_Requirement_
Say how many of the lines below hold "variant", writing the number and nothing more.
● ● ● ●
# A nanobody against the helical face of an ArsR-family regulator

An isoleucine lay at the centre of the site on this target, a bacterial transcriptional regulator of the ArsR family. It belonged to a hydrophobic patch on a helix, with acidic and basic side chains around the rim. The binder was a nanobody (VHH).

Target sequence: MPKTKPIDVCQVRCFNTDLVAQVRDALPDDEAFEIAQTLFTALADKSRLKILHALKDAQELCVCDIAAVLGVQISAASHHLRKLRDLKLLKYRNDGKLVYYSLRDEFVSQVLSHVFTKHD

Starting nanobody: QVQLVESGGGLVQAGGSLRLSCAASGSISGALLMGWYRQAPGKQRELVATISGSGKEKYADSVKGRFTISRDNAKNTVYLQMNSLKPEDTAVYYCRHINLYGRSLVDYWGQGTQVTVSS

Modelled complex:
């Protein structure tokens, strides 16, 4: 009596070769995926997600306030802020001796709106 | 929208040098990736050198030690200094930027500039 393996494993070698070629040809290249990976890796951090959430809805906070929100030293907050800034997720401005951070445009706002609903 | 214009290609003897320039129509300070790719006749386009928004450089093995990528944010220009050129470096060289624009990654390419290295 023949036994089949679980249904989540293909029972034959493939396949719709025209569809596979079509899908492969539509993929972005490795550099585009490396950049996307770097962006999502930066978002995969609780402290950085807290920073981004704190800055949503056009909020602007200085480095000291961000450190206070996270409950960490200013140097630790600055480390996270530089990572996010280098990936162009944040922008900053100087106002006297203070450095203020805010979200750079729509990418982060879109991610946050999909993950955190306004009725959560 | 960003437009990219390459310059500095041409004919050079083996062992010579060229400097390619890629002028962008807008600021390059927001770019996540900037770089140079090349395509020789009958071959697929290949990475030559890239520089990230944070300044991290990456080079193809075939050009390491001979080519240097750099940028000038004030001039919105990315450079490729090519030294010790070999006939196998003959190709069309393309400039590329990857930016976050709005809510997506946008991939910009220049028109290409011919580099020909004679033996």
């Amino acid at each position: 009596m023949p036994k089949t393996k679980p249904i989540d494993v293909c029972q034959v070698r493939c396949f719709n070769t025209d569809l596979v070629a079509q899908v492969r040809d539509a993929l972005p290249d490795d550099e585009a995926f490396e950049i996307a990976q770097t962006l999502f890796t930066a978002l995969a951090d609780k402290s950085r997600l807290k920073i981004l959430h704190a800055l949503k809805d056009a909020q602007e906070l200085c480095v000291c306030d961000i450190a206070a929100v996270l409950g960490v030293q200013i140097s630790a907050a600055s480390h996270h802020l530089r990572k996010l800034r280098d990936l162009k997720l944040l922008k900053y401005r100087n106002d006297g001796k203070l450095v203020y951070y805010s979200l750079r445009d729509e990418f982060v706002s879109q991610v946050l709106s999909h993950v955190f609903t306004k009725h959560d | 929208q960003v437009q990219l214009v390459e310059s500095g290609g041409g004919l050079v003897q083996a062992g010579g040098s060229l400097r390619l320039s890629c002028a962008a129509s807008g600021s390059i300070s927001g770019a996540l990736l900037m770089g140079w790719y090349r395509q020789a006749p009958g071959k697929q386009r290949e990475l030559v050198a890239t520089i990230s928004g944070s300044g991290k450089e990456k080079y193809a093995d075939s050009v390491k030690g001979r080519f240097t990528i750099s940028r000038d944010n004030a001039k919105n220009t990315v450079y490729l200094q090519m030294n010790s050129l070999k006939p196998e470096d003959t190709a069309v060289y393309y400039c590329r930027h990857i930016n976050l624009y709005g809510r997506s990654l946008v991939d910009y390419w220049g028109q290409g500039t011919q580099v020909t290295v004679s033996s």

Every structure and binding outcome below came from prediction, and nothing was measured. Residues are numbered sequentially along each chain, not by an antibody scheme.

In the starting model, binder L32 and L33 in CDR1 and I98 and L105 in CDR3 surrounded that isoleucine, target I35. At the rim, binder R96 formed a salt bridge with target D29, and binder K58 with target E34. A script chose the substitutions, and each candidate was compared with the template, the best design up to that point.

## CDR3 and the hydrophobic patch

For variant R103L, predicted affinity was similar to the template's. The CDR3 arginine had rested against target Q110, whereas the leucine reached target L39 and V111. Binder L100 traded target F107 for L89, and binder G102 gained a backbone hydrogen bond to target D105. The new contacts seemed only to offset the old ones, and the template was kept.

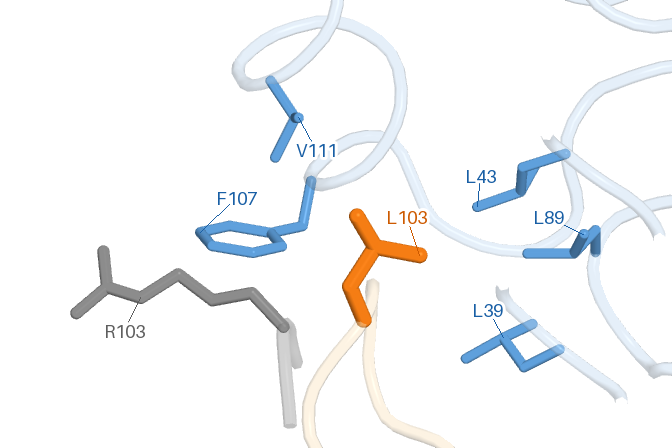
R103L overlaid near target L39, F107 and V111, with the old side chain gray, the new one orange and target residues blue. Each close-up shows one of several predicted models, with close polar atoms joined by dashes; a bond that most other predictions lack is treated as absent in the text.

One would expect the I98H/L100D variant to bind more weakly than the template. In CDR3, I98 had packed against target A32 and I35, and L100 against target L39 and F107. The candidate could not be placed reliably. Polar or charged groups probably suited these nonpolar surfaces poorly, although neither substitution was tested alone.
● ● ● ●
_Exercise output_
2